» **DIRECTIONS FOR THIS TASK**: Would you retype the lines from the one that holds "That phenylalanine, F14, shared" to the final line of the entries below, both ends included and exactly as written, but without pictures?

» **LISTED ENTRIES**:
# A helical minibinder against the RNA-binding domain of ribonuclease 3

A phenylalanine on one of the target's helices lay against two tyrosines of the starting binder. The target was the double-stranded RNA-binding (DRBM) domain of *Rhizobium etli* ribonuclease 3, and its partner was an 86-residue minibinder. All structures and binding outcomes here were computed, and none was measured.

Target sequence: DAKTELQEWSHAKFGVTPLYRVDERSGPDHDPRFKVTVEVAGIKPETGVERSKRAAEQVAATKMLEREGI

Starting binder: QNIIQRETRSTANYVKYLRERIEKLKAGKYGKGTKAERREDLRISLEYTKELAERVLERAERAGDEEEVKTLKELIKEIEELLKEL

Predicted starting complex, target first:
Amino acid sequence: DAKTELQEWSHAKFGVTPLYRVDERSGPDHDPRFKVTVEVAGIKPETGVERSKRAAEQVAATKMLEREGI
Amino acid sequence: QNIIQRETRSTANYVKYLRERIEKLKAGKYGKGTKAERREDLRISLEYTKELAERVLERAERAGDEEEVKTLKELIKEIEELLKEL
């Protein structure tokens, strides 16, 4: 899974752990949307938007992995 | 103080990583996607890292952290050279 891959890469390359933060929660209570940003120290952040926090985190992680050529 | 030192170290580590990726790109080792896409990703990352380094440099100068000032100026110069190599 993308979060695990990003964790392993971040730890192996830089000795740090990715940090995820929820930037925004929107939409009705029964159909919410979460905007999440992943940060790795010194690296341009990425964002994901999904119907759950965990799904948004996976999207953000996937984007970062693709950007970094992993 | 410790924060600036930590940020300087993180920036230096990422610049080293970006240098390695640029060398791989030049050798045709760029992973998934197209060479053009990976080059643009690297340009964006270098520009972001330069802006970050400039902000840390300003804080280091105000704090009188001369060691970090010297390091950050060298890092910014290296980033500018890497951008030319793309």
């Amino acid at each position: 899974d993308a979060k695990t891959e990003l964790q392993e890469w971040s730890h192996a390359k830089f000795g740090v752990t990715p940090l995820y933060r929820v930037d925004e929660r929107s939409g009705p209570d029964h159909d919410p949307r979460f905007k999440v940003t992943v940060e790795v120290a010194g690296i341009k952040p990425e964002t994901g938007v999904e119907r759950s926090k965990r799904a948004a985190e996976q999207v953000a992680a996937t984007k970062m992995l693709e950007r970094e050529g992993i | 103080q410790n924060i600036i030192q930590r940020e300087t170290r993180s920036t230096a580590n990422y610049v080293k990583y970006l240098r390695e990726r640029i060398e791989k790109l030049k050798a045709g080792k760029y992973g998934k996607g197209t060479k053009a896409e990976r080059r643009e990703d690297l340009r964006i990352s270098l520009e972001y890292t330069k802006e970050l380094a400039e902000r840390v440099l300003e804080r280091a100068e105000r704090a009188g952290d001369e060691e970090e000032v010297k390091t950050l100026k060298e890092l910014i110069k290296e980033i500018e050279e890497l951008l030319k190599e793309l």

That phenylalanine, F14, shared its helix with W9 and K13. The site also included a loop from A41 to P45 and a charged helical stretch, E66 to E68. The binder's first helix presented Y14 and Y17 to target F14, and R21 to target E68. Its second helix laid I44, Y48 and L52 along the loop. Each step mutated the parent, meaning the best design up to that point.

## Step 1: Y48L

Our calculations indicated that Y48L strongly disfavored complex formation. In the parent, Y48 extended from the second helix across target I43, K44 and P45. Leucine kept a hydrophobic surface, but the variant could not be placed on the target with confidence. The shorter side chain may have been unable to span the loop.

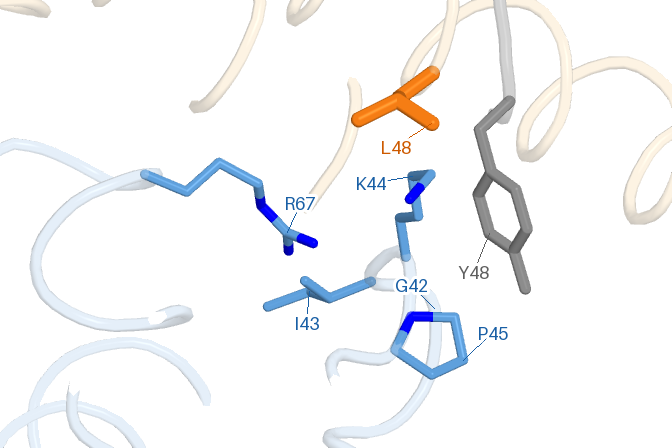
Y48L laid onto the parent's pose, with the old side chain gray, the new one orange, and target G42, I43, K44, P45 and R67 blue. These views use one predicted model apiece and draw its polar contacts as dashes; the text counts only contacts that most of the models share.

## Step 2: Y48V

» **TASK SOLUTION**:
That phenylalanine, F14, shared its helix with W9 and K13. The site also included a loop from A41 to P45 and a charged helical stretch, E66 to E68. The binder's first helix presented Y14 and Y17 to target F14, and R21 to target E68. Its second helix laid I44, Y48 and L52 along the loop. Each step mutated the parent, meaning the best design up to that point.

## Step 1: Y48L

Our calculations indicated that Y48L strongly disfavored complex formation. In the parent, Y48 extended from the second helix across target I43, K44 and P45. Leucine kept a hydrophobic surface, but the variant could not be placed on the target with confidence. The shorter side chain may have been unable to span the loop.

Y48L laid onto the parent's pose, with the old side chain gray, the new one orange, and target G42, I43, K44, P45 and R67 blue. These views use one predicted model apiece and draw its polar contacts as dashes; the text counts only contacts that most of the models share.

## Step 2: Y48V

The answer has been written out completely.